1st Edition

New Chinese Immigrants in New Zealand Floating families?

By Liangni Sally Liu, Guanyu Jason Ran Copyright 2022
    146 Pages 2 B/W Illustrations
    by Routledge

    146 Pages 2 B/W Illustrations
    by Routledge

    This book focuses on new immigrant families from the People’s Republic of China to New Zealand and investigates how these families have adapted to New Zealand immigration policy regime, which does not accommodate their cultural preference to live as multigenerational families easily. The book analyses a three-generation framework: First-generation adult immigrants, their children and older parents. It examines how migratory mobility and intergenerational dynamics configure migratory trajectories of individual family members and shape their family lives and sense of identity.

    The book sheds light on how different family generations pursue their own interests and goals while maintaining family unity and cohesiveness in contexts of increasing transnational mobility opportunities and constraints. It also investigates how familial ties, transnational connections and a sense of identity and belonging are defined and redefined during the process of transnational migration.

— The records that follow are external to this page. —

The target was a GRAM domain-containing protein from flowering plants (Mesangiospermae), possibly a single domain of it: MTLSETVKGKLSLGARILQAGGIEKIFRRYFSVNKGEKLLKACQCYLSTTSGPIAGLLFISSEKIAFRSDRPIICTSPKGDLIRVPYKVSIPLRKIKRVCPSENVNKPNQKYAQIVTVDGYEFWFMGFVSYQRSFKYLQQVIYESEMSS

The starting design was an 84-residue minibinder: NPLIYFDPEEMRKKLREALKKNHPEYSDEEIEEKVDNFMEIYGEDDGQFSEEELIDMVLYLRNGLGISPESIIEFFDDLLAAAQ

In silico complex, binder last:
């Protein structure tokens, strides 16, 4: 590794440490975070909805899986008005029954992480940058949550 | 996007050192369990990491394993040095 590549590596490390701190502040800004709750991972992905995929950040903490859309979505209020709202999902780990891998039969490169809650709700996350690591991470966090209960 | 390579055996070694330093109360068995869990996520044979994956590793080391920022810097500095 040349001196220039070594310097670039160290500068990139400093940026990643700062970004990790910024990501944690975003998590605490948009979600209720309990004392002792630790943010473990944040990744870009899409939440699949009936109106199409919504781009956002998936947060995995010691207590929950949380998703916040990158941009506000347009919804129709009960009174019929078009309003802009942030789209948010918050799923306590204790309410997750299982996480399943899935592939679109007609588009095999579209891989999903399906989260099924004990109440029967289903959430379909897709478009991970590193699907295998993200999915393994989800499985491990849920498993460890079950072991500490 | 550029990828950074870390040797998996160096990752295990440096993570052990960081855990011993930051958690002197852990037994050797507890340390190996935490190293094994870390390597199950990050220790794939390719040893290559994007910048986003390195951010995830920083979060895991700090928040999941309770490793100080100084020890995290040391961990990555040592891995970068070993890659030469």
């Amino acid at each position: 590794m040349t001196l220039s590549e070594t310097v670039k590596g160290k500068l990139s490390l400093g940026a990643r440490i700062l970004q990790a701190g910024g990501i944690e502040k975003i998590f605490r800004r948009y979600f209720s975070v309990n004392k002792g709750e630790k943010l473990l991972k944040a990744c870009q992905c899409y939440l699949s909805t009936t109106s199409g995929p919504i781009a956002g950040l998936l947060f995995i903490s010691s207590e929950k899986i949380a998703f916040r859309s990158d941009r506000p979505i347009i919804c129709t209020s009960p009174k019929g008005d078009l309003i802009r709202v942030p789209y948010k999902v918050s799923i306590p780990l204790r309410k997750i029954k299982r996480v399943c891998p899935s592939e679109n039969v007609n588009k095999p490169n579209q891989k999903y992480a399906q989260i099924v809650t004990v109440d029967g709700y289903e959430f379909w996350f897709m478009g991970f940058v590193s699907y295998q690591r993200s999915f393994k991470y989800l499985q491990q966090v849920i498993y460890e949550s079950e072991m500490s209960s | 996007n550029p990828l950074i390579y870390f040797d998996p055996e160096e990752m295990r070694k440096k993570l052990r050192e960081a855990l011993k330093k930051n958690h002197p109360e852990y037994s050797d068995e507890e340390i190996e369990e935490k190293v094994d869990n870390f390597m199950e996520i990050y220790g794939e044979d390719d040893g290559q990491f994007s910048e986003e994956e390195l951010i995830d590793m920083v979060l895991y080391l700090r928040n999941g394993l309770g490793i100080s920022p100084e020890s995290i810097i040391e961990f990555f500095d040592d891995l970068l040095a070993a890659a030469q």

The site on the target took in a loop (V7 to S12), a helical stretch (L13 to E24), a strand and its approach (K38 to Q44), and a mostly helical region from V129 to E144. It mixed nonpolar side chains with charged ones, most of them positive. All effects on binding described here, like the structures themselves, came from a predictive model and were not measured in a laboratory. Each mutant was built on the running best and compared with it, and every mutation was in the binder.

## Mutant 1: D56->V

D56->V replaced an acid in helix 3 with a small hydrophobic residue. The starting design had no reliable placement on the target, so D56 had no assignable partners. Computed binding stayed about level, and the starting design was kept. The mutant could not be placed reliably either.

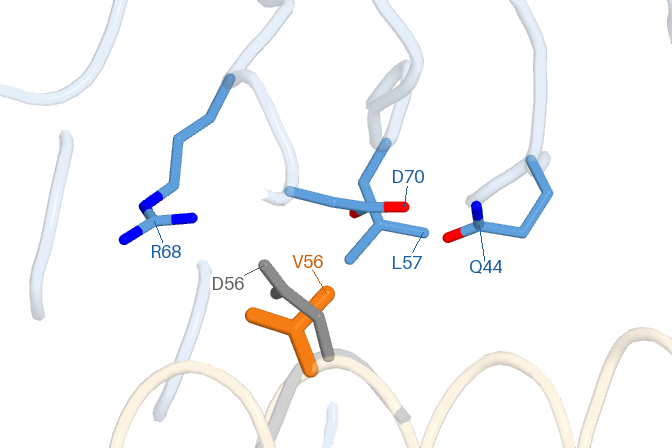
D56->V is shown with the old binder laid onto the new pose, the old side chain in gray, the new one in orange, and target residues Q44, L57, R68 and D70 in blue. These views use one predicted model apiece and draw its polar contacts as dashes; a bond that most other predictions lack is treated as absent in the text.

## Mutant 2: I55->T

This book can serve as a heuristic reference to and meaningful comparative parameter for studying transnational family migration in other contexts.

    As a significant theoretical contribution to the theory of transnational family formation in contexts where restrictive immigration policies result in members of multigenerational families living across different countries, this book will be of interest to academics in the fields of sociology, anthropology, race and ethnic studies as well as Asian and Chinese studies.

    1. Introduction: New Chinese immigrant families from the People’s Republic of China to New Zealand – Approaching the topic 2. Re-grounding transnational migrant families in theories 3. From inclusion to exclusion: Family sponsorship and older parent reunification immigration under New Zealand’s neoliberal Immigration regime 4. "Forced" transnational migration: From a multigenerational familial perspective 5. Seasonal parents/grandparents: Transnational care circulation in new Chinese immigrant families 6. Reverse remittance: Challenging the traditional morality and power relation 7. Conclusion: The making of floating families in transnational social space

    Biography

    Liangni Sally Liu is a Senior Lecturer (tenured) in the School of Humanities, Media, and Creative Communication, Massey University, New Zealand.

    Guanyu Jason Ran is a Lecturer (tenured) in the Centre for Health and Social Practice, Waikato Institute of Technology (Wintec), New Zealand.